Exercise objective
Reproduce each line from the records that holds "acid".

Data for review: Begin

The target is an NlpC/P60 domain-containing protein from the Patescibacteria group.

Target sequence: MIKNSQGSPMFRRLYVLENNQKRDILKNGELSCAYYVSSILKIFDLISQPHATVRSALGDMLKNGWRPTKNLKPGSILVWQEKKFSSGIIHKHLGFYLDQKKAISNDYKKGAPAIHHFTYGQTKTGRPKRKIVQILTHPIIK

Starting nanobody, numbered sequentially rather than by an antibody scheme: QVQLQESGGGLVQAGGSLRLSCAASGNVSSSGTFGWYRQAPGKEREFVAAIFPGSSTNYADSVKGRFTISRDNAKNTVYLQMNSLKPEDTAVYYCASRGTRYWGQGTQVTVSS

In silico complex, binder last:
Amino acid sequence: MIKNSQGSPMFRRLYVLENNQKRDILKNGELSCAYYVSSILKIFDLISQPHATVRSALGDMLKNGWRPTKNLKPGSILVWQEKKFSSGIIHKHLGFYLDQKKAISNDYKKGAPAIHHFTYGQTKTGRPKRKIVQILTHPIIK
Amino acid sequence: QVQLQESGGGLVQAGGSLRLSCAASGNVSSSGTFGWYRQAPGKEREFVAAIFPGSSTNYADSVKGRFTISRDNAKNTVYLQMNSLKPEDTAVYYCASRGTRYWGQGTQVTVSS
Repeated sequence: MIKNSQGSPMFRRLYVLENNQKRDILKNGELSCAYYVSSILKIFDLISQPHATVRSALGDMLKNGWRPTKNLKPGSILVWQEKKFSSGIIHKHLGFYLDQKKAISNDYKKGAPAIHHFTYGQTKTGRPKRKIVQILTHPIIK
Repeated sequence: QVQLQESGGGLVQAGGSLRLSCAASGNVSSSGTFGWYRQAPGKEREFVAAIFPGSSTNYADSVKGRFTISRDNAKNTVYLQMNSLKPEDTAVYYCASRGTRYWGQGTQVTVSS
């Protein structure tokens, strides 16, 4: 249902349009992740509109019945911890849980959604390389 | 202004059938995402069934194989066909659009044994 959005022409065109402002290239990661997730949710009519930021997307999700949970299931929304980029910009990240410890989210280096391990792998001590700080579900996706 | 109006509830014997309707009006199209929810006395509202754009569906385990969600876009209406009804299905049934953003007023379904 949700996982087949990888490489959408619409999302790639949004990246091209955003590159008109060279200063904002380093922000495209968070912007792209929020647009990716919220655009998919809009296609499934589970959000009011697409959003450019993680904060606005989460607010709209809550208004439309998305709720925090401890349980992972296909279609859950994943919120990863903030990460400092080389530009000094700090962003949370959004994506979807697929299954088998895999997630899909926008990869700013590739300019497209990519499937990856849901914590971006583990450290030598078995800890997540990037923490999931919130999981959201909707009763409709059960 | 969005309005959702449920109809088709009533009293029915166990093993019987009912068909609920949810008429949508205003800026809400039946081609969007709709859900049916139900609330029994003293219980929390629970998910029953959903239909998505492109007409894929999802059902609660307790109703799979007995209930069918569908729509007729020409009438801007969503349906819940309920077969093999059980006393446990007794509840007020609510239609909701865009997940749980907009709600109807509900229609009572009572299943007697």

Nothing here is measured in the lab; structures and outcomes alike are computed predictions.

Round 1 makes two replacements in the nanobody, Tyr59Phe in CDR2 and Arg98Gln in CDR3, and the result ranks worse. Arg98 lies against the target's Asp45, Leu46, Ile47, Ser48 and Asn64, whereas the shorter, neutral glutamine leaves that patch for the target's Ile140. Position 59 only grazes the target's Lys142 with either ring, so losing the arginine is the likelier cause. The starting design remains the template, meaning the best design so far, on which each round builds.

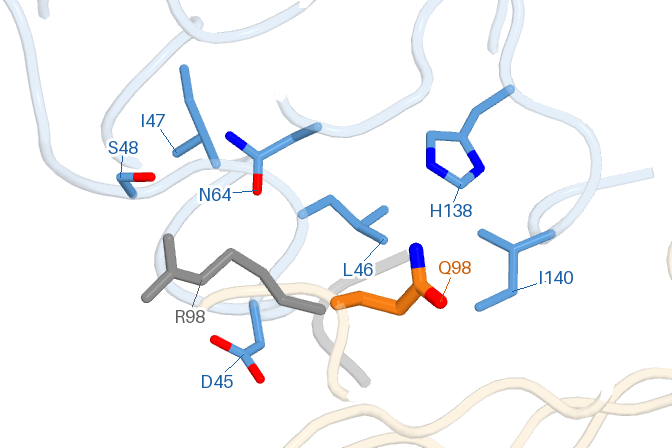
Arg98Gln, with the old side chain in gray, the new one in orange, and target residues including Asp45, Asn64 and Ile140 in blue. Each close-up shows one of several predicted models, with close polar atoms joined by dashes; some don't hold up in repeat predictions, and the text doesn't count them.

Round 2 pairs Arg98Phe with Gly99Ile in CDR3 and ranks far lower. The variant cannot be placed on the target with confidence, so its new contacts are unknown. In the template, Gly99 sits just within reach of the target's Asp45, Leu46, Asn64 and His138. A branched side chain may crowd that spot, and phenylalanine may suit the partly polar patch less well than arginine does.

Data for review: End

Answer box
Amino acid sequence: MIKNSQGSPMFRRLYVLENNQKRDILKNGELSCAYYVSSILKIFDLISQPHATVRSALGDMLKNGWRPTKNLKPGSILVWQEKKFSSGIIHKHLGFYLDQKKAISNDYKKGAPAIHHFTYGQTKTGRPKRKIVQILTHPIIK
Amino acid sequence: QVQLQESGGGLVQAGGSLRLSCAASGNVSSSGTFGWYRQAPGKEREFVAAIFPGSSTNYADSVKGRFTISRDNAKNTVYLQMNSLKPEDTAVYYCASRGTRYWGQGTQVTVSS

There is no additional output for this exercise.